(RECORDS PROVIDED begins)

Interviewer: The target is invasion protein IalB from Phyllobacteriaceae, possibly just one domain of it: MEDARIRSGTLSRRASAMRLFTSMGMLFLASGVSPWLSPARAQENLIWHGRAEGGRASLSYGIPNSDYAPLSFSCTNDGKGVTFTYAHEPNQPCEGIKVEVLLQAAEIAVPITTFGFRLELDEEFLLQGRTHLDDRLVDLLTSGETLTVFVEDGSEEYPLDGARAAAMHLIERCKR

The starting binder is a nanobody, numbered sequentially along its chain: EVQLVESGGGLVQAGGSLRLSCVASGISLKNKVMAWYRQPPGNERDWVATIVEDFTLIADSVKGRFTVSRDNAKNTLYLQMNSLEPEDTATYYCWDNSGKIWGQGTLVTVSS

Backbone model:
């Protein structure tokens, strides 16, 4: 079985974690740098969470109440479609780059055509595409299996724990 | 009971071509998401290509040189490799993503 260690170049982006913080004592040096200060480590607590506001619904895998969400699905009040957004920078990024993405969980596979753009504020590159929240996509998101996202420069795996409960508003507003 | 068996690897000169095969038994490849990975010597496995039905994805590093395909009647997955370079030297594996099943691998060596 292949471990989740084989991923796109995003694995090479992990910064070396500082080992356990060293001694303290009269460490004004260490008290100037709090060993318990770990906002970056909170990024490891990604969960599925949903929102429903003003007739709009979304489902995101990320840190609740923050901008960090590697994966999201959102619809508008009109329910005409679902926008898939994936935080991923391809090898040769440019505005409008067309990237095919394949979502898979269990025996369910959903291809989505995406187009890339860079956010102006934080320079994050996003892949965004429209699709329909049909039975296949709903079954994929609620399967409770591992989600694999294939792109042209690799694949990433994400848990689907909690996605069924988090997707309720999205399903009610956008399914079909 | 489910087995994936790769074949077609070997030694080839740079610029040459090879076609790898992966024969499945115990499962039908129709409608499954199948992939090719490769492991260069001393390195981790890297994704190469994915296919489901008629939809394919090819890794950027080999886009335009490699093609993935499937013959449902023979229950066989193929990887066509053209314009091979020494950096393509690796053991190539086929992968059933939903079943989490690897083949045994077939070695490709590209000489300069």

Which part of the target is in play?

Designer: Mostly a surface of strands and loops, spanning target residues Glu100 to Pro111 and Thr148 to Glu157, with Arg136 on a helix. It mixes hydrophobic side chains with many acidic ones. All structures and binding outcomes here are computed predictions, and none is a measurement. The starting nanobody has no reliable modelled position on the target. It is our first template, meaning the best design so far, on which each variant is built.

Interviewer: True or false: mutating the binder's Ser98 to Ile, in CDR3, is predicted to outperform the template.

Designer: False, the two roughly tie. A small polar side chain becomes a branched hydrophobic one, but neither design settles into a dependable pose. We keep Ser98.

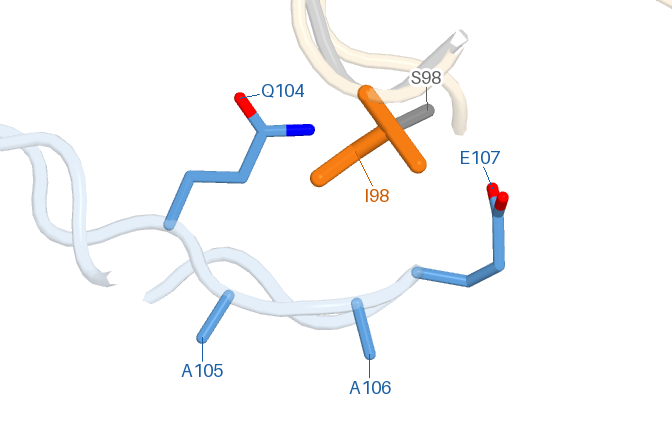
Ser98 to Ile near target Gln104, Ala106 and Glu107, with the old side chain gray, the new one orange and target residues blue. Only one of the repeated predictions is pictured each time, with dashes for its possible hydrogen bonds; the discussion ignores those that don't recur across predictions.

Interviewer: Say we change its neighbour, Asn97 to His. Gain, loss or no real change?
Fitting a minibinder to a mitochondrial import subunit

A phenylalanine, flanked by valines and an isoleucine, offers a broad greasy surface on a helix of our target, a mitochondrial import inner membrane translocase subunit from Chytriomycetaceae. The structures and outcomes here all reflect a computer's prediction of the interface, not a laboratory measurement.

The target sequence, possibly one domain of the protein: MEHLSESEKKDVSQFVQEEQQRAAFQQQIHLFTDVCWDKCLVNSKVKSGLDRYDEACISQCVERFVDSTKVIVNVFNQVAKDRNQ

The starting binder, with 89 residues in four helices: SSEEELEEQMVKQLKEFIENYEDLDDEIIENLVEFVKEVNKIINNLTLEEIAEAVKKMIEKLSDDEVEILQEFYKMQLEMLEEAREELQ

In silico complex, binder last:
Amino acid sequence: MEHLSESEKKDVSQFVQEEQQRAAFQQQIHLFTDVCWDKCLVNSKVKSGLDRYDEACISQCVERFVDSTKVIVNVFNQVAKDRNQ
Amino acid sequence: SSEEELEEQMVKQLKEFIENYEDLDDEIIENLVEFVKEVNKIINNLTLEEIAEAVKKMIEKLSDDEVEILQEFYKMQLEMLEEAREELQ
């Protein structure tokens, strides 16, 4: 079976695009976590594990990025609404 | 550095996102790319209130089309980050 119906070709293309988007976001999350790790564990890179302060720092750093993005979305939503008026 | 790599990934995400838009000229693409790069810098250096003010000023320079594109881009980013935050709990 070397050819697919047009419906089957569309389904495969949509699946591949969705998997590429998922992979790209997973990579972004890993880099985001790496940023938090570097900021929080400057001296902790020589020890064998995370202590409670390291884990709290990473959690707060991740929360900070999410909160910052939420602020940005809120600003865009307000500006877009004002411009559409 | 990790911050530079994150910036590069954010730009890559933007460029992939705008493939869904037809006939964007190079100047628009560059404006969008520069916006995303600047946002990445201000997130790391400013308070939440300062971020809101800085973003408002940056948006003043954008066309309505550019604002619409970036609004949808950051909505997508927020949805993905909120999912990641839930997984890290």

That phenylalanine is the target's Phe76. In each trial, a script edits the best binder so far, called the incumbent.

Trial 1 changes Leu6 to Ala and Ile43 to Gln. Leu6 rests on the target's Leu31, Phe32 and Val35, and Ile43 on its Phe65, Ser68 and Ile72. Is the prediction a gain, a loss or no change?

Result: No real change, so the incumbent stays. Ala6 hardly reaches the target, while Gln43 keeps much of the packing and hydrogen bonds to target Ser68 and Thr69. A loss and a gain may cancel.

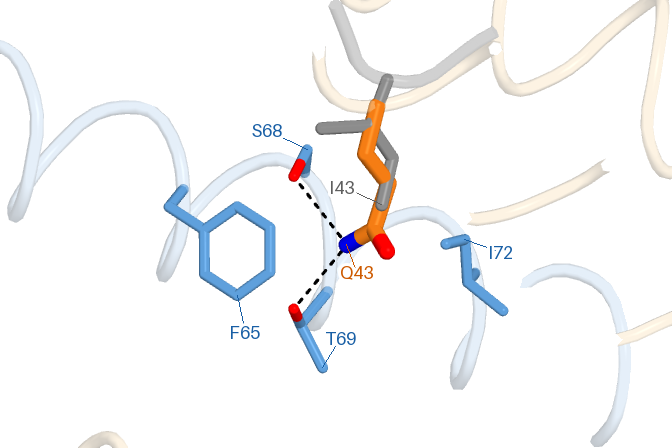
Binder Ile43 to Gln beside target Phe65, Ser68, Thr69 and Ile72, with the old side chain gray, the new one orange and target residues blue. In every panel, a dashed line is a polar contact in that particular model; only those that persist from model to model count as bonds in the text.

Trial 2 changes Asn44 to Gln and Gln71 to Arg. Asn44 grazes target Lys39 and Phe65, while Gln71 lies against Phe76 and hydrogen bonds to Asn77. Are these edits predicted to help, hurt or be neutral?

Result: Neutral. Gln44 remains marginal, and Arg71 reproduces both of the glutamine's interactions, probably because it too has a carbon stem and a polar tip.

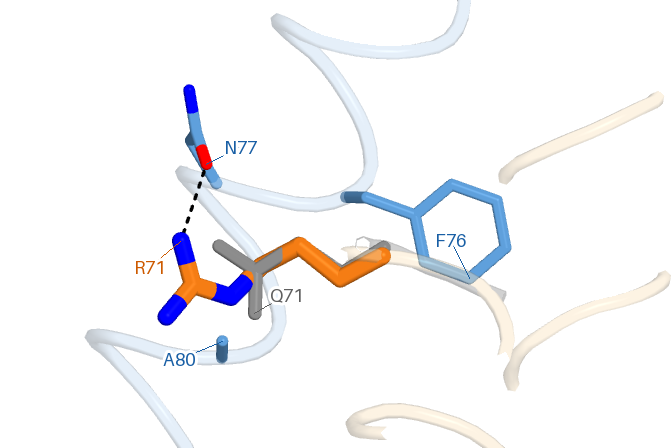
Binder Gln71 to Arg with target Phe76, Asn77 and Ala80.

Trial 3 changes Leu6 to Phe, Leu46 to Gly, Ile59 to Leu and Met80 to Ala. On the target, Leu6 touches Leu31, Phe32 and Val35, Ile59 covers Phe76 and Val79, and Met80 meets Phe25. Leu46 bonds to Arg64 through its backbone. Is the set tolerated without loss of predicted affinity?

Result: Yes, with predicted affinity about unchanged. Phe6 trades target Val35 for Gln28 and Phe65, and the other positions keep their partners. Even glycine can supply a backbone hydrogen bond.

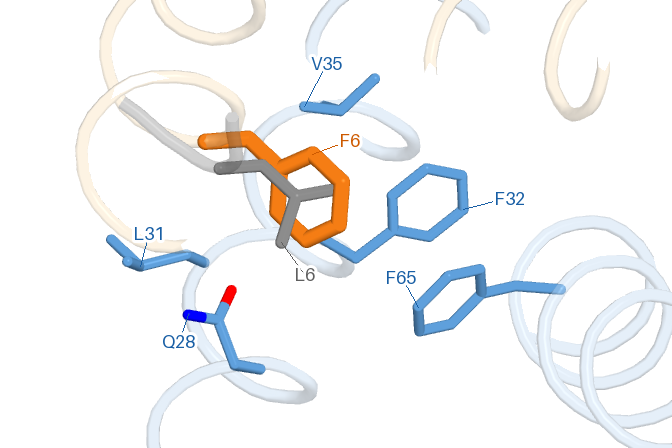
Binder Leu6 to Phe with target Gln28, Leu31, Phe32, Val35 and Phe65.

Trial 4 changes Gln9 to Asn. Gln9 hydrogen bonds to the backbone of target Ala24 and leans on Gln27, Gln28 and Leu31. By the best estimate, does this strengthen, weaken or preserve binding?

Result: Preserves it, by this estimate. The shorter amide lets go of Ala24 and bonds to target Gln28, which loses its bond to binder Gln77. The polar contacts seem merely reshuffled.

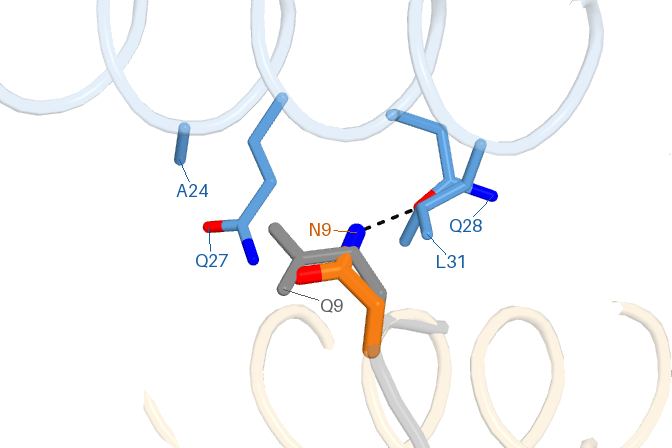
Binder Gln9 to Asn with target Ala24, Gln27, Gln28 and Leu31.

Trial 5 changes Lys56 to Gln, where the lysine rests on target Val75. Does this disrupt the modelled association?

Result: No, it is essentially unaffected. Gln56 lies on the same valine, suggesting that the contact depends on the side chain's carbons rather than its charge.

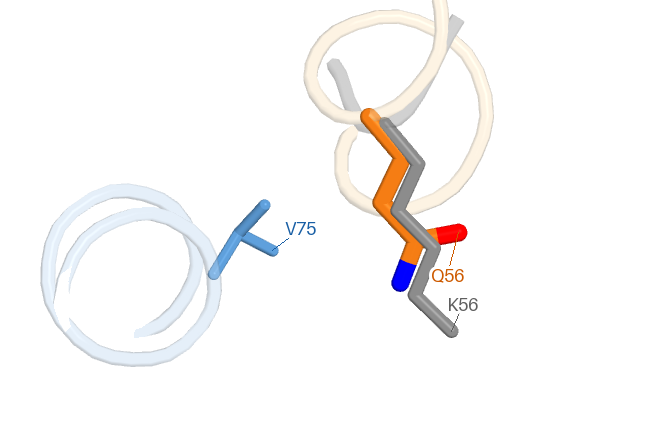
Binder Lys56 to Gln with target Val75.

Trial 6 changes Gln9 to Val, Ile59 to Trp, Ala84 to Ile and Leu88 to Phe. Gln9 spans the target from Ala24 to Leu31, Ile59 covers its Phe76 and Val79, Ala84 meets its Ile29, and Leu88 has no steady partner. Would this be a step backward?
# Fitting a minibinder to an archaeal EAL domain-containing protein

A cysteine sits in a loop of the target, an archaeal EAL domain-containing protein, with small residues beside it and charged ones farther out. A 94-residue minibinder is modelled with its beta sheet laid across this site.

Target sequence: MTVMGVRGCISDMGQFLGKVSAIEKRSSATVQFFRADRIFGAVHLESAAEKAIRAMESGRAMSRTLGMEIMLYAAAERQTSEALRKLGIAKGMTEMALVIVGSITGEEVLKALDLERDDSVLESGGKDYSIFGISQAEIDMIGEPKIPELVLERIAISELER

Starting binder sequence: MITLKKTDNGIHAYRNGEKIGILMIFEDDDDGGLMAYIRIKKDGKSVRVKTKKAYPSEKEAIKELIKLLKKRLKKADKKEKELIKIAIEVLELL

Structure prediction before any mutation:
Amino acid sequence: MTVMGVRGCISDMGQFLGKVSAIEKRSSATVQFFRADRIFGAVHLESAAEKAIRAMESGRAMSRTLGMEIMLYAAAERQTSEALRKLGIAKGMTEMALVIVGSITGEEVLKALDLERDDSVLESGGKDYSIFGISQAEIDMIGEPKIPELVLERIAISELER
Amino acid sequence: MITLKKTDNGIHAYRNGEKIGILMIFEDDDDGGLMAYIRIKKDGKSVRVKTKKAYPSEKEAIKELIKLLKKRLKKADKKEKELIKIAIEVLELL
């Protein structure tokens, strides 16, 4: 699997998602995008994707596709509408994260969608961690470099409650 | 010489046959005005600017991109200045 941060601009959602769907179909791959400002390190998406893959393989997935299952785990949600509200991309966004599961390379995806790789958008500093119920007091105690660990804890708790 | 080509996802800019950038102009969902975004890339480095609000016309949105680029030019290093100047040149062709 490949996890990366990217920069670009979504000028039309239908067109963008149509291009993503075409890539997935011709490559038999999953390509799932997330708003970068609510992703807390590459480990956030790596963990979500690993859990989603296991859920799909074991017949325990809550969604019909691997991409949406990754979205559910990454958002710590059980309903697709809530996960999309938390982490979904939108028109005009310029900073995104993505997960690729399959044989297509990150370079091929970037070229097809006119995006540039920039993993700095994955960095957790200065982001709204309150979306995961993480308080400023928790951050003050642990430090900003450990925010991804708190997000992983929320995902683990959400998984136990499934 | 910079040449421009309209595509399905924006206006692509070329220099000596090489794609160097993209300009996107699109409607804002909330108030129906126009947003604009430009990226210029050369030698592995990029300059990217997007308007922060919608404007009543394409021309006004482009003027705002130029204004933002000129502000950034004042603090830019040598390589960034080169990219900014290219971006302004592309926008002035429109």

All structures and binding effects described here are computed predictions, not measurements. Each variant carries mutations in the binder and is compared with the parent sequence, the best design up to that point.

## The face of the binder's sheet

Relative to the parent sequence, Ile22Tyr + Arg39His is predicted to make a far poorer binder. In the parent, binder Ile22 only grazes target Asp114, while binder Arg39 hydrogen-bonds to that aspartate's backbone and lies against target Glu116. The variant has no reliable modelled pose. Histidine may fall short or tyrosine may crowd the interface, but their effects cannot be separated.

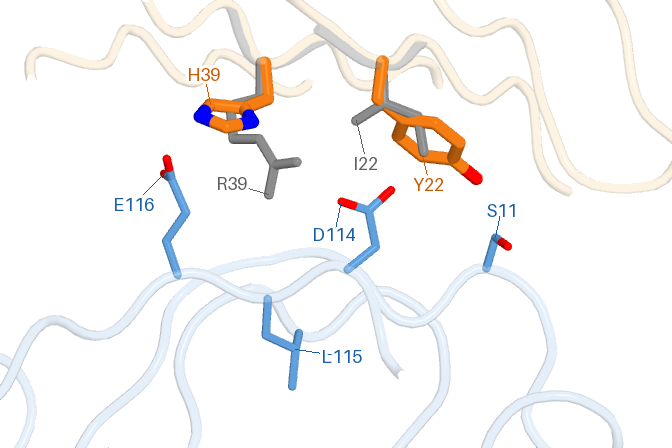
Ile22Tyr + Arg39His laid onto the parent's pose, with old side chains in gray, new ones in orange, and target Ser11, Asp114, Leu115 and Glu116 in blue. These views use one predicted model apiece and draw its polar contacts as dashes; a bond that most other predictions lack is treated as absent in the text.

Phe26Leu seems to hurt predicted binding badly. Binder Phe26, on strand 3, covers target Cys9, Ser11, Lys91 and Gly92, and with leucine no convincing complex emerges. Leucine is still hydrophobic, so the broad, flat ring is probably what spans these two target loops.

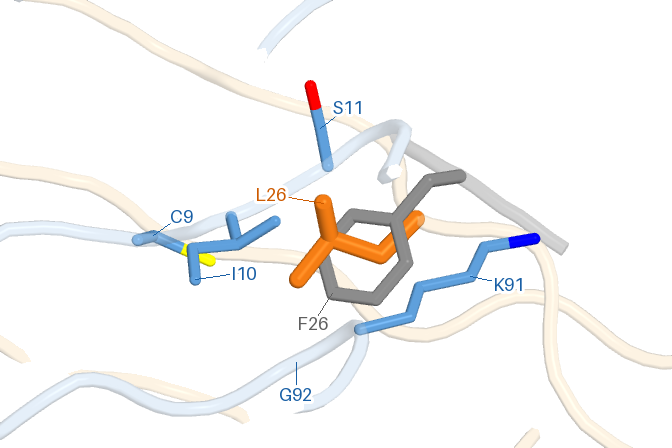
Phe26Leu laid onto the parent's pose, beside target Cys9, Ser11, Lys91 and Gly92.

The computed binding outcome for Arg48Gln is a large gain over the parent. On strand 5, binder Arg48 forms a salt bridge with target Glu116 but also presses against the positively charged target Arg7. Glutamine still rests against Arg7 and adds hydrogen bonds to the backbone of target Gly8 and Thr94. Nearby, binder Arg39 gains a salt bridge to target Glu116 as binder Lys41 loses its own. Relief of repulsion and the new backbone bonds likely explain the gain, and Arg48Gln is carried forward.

(RECORDS PROVIDED ends)

ACTIVITY
Look through the entries, and return every line that the word "complex" appears in.

ANSWER BELOW
In silico complex, binder last:
Phe26Leu seems to hurt predicted binding badly. Binder Phe26, on strand 3, covers target Cys9, Ser11, Lys91 and Gly92, and with leucine no convincing complex emerges. Leucine is still hydrophobic, so the broad, flat ring is probably what spans these two target loops.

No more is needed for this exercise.